Your goal:
Only one stretch of the data should be retyped: the lines from the line containing "Reply: No, it" through the line containing "User: Does F49L have any effect on binding?". Keep pictures out of it.

Given data:
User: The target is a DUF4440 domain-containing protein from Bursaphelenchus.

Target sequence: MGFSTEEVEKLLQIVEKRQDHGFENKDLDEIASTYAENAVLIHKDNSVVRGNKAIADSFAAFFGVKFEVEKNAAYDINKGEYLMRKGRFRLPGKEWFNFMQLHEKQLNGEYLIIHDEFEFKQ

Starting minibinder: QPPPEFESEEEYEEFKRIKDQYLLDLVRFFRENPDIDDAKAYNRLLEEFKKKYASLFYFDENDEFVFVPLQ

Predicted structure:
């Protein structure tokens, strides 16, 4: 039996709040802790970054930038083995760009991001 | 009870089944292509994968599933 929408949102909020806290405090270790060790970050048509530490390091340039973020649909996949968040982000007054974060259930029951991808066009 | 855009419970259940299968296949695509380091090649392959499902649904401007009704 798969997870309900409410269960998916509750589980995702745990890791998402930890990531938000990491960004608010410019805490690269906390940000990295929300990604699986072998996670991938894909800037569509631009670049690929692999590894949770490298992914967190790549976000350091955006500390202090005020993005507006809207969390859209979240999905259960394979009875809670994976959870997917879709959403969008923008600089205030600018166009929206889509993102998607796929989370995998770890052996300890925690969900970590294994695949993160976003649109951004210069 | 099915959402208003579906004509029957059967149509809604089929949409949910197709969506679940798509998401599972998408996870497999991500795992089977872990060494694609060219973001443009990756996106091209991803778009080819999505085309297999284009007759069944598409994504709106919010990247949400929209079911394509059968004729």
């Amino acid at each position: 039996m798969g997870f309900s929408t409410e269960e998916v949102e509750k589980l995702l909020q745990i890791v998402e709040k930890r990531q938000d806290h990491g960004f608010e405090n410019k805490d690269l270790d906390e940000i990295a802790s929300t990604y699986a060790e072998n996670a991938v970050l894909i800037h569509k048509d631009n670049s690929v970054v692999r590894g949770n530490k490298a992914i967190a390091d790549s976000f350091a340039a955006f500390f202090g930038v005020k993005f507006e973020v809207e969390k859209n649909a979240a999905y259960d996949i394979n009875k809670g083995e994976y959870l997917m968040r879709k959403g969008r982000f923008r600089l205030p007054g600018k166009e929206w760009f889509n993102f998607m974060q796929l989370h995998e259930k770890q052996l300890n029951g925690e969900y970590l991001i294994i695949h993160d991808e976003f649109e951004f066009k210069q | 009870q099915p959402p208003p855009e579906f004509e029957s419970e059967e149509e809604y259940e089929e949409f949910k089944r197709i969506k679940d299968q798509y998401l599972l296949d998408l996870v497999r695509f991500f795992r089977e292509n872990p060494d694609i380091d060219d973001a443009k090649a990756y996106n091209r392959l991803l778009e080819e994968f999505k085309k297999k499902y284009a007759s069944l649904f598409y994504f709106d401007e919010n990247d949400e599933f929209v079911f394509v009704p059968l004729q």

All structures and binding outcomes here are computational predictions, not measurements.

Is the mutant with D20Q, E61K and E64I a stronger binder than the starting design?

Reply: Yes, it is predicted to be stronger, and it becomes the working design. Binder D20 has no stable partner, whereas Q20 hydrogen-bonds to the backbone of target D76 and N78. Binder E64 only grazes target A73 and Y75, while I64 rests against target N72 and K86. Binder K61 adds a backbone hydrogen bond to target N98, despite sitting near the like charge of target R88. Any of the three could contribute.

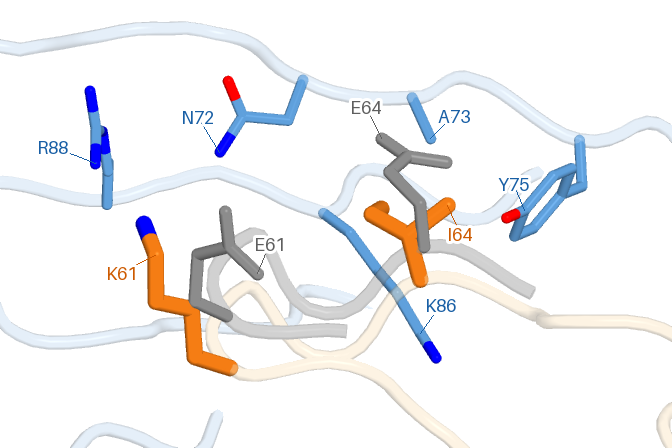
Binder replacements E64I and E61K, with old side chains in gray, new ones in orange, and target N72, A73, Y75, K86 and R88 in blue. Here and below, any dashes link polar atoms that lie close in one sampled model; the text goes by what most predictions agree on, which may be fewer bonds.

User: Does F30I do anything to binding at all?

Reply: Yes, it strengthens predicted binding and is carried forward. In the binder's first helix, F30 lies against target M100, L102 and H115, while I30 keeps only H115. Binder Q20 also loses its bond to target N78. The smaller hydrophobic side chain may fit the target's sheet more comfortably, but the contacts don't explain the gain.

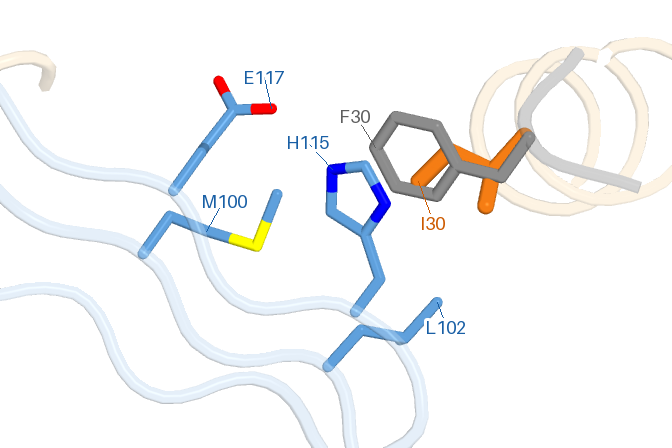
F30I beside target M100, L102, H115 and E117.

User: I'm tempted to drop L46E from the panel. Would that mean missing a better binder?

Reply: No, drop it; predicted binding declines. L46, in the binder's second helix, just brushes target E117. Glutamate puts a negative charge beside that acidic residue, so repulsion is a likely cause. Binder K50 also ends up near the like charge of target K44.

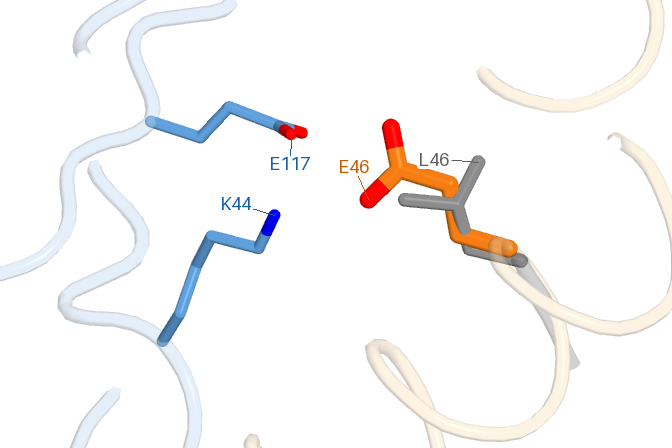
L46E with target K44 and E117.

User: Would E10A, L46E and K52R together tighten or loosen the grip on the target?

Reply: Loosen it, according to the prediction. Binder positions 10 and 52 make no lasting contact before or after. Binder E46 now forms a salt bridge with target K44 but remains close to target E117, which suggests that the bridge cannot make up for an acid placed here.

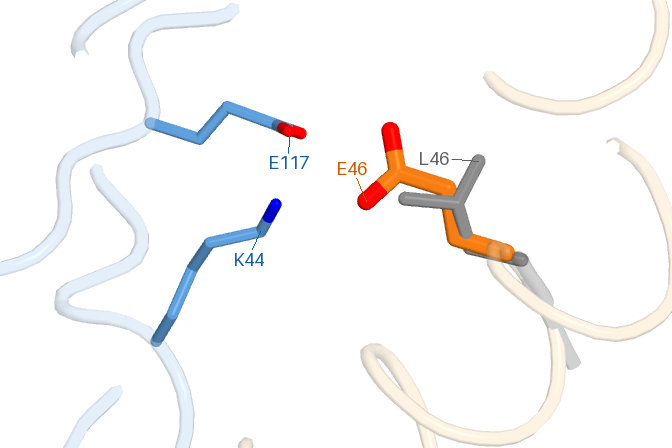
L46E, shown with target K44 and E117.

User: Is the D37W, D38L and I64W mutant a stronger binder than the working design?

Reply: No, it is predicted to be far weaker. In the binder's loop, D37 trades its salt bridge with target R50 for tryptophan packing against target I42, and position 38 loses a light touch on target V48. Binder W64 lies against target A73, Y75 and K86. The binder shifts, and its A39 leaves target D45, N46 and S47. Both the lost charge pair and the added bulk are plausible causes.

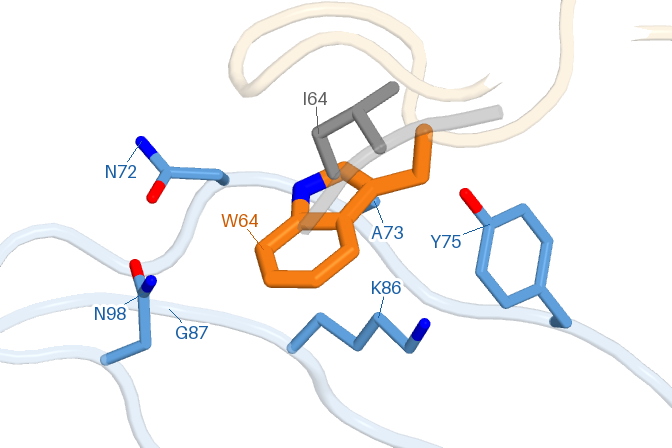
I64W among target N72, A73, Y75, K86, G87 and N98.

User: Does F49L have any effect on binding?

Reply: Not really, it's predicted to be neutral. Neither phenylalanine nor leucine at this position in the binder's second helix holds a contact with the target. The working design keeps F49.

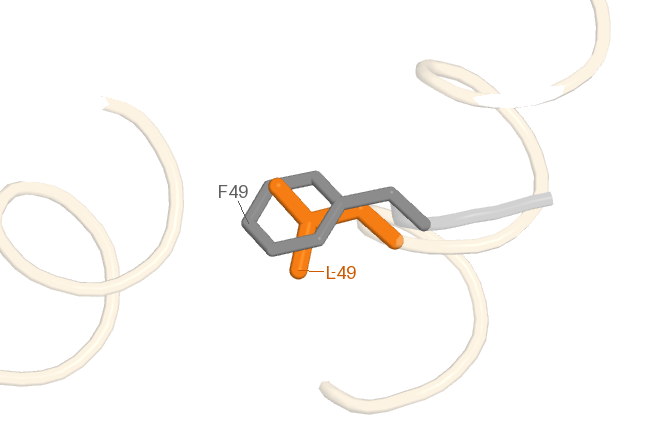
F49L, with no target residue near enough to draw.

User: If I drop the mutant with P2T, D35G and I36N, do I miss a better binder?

The completed task:
Reply: No, it is predicted to be far weaker. In the binder's loop, D37 trades its salt bridge with target R50 for tryptophan packing against target I42, and position 38 loses a light touch on target V48. Binder W64 lies against target A73, Y75 and K86. The binder shifts, and its A39 leaves target D45, N46 and S47. Both the lost charge pair and the added bulk are plausible causes.

I64W among target N72, A73, Y75, K86, G87 and N98.

User: Does F49L have any effect on binding?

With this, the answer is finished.